The updated model predicts a decrease in second-quarter 2025 estimated operating funds from operations (FFO) to $0.55 from $0.57, and a reduction in the full-year 2025 estimated FFO to $1.93 from $2.03. The lowered price target reflects a valuation of 10 to 10.5 times the estimated 2025 earnings before interest, taxes, depreciation, and amortization (EBITDA). The company’s current EBITDA stands at $587 million, with InvestingPro analysis revealing 14 additional key insights about the company’s valuation and performance metrics.
Citi’s valuation now anticipates that Park Hotels & Resorts’ shares will trade in alignment with its peer group, albeit slightly below the company’s longer-term historical average. This adjustment is a response to the latest financial data and market conditions impacting the firm’s performance expectations.
Park Hotels & Resorts, a real estate investment trust (REIT), focuses on the ownership and operation of hotels and resorts. The company’s financial health is closely tied to the hospitality industry’s performance, which is influenced by factors such as travel trends, economic conditions, and interest rates.

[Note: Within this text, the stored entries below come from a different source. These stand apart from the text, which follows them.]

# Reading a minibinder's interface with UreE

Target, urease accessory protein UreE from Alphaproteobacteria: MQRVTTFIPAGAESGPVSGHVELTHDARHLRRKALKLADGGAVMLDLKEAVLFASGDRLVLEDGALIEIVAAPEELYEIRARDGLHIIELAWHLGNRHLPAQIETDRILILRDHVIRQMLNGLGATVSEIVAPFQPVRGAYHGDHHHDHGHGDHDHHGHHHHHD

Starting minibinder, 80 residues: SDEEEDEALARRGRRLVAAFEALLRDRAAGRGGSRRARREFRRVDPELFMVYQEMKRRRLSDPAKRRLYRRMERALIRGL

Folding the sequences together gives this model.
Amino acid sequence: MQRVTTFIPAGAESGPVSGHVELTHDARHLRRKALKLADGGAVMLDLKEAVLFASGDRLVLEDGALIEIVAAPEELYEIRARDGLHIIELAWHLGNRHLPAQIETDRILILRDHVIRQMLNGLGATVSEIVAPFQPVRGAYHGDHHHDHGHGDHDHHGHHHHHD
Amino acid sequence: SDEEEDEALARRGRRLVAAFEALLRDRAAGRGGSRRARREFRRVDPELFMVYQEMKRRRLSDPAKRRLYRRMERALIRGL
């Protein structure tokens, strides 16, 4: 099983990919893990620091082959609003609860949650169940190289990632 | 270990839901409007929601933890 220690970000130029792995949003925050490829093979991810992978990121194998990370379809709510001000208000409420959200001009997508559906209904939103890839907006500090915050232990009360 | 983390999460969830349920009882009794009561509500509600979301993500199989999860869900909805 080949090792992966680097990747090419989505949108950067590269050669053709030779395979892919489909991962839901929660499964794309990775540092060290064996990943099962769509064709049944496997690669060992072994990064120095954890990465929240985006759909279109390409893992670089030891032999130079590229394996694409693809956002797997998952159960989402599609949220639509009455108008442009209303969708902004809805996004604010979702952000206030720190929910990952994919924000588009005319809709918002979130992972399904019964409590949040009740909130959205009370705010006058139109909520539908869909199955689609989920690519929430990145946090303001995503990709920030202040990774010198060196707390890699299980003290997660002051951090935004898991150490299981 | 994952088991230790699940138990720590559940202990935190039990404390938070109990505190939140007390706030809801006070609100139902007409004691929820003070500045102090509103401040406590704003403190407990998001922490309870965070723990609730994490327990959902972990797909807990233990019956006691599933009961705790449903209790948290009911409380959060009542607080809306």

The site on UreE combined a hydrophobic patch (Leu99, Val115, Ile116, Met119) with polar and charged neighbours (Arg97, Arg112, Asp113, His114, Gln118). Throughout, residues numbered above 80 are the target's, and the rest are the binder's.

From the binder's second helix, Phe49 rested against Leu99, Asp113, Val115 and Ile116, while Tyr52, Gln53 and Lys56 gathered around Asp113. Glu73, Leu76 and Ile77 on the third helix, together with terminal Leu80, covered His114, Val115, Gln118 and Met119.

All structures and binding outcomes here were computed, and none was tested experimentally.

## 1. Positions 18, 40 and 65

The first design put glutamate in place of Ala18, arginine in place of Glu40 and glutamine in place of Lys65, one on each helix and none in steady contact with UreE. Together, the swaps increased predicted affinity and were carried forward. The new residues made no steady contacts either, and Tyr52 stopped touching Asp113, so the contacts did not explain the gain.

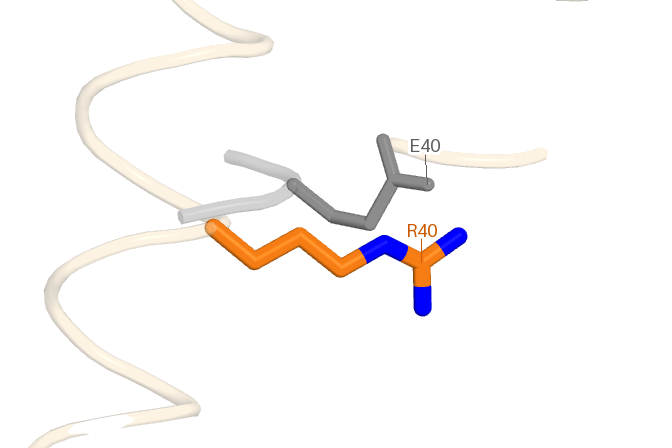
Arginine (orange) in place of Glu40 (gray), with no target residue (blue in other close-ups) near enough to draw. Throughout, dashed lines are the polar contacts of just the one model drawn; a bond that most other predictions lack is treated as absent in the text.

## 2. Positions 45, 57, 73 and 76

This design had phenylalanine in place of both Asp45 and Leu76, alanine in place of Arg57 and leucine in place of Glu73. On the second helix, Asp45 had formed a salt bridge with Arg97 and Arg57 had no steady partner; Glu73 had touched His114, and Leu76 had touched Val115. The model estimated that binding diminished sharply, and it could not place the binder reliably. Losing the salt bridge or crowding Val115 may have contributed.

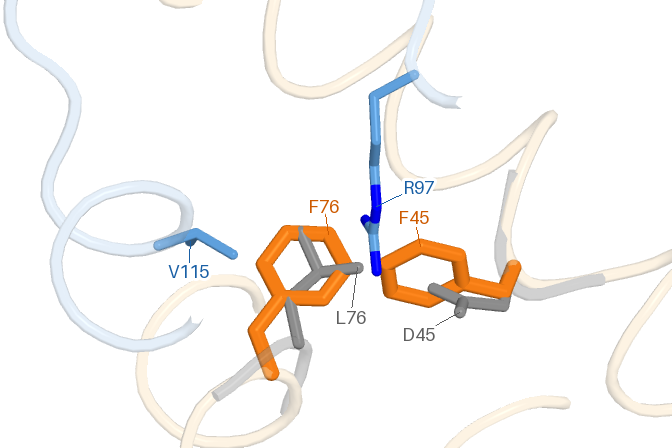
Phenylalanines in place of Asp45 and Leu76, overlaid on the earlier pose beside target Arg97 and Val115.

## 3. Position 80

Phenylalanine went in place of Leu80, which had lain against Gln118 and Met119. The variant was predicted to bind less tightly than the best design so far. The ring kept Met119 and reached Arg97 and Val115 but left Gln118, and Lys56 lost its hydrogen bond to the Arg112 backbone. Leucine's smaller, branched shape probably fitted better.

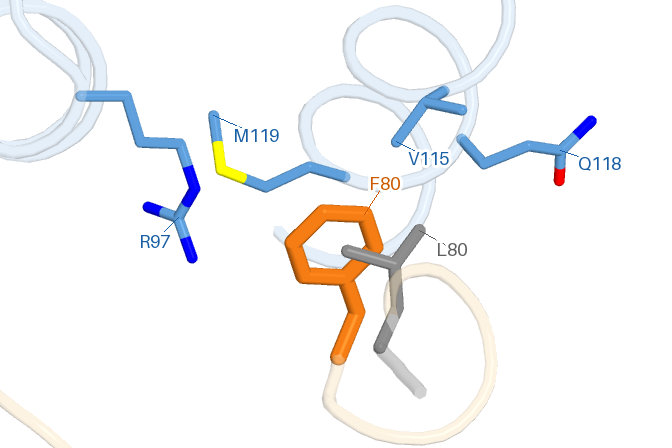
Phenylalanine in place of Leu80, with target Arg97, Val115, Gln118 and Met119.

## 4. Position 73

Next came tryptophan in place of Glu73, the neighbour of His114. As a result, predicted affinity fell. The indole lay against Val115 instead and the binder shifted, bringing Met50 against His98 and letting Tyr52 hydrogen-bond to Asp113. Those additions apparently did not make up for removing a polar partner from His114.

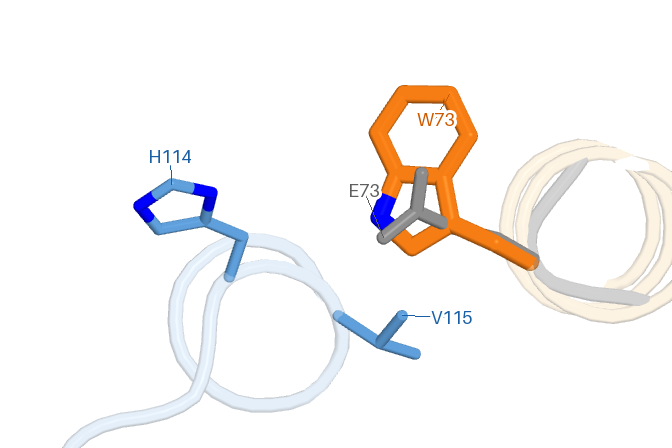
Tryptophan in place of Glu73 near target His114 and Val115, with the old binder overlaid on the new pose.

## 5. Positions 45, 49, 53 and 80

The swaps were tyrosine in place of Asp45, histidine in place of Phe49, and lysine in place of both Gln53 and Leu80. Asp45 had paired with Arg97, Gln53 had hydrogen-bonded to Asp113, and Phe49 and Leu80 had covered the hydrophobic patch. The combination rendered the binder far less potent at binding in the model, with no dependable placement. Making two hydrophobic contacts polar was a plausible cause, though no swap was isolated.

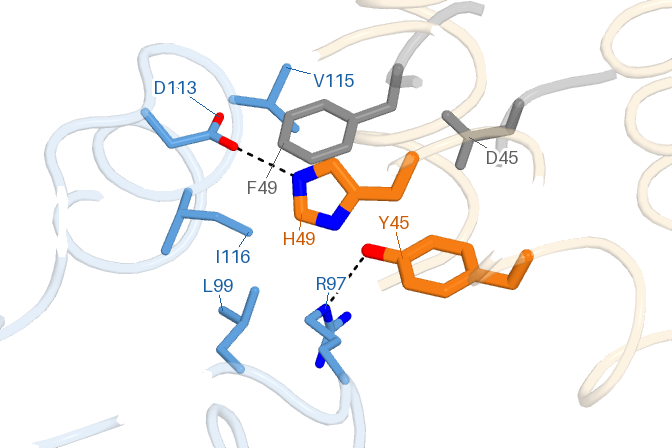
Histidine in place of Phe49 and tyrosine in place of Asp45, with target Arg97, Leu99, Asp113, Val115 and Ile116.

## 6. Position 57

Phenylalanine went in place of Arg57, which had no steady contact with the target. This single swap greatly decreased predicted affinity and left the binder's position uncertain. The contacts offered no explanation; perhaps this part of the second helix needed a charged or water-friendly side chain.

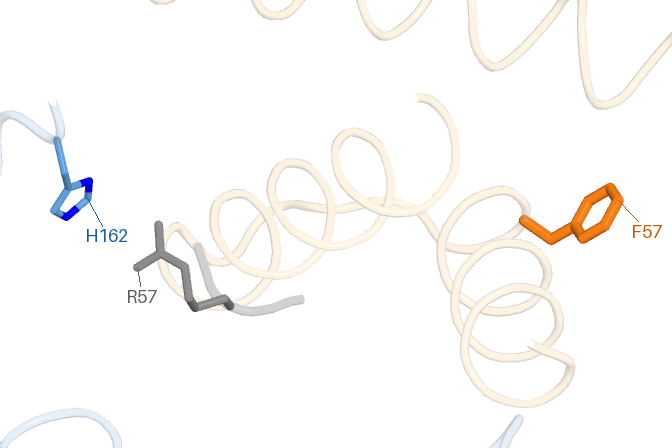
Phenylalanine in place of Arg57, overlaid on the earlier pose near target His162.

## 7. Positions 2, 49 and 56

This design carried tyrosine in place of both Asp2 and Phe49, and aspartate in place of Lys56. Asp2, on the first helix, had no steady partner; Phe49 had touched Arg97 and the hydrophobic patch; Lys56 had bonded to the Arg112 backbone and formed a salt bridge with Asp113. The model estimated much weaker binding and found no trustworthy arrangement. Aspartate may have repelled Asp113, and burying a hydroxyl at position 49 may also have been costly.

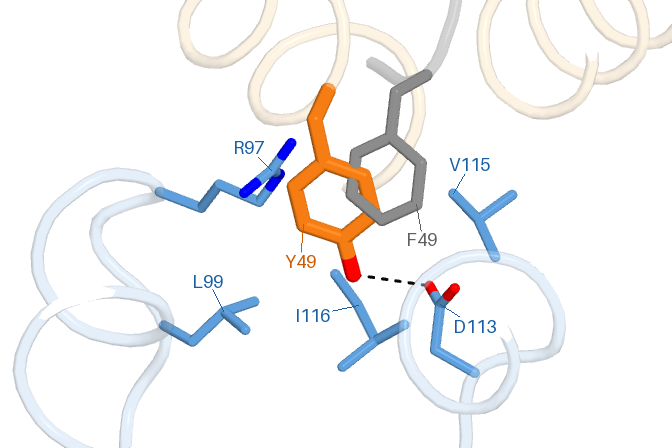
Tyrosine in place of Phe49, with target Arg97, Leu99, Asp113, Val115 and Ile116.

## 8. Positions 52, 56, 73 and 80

Investors in the hospitality sector often monitor changes in analysts’ outlooks, as these can signal shifts in market sentiment or expectations based on the latest available data. The adjustment by Citi reflects a recalibration of their expectations for Park Hotels & Resorts’ financial trajectory in the coming quarters.
In other recent news, Park Hotels & Resorts reported its Q1 2025 earnings, revealing a significant miss on the expected earnings per share (EPS) but a modest revenue beat. The company posted an EPS of -$0.29, falling short of the forecasted $0.08, while revenue reached $630 million, surpassing the projected $614.12 million. This earnings report has raised concerns among investors regarding operational cost challenges despite the revenue increase. Meanwhile, Evercore ISI downgraded Park Hotels & Resorts’ stock from Outperform to In Line, setting a price target of $13 due to renovation challenges at the Miami property and reliance on asset sales. On a different note, Jefferies increased its price target for the company to $11 from $10, maintaining a Hold rating, highlighting the company’s strategic capital allocation and property improvements. The firm noted challenges in valuation due to a slower recovery at the Hawaiian Village and deceleration in group bookings. These developments reflect the mixed outlook for Park Hotels & Resorts amid ongoing market uncertainties.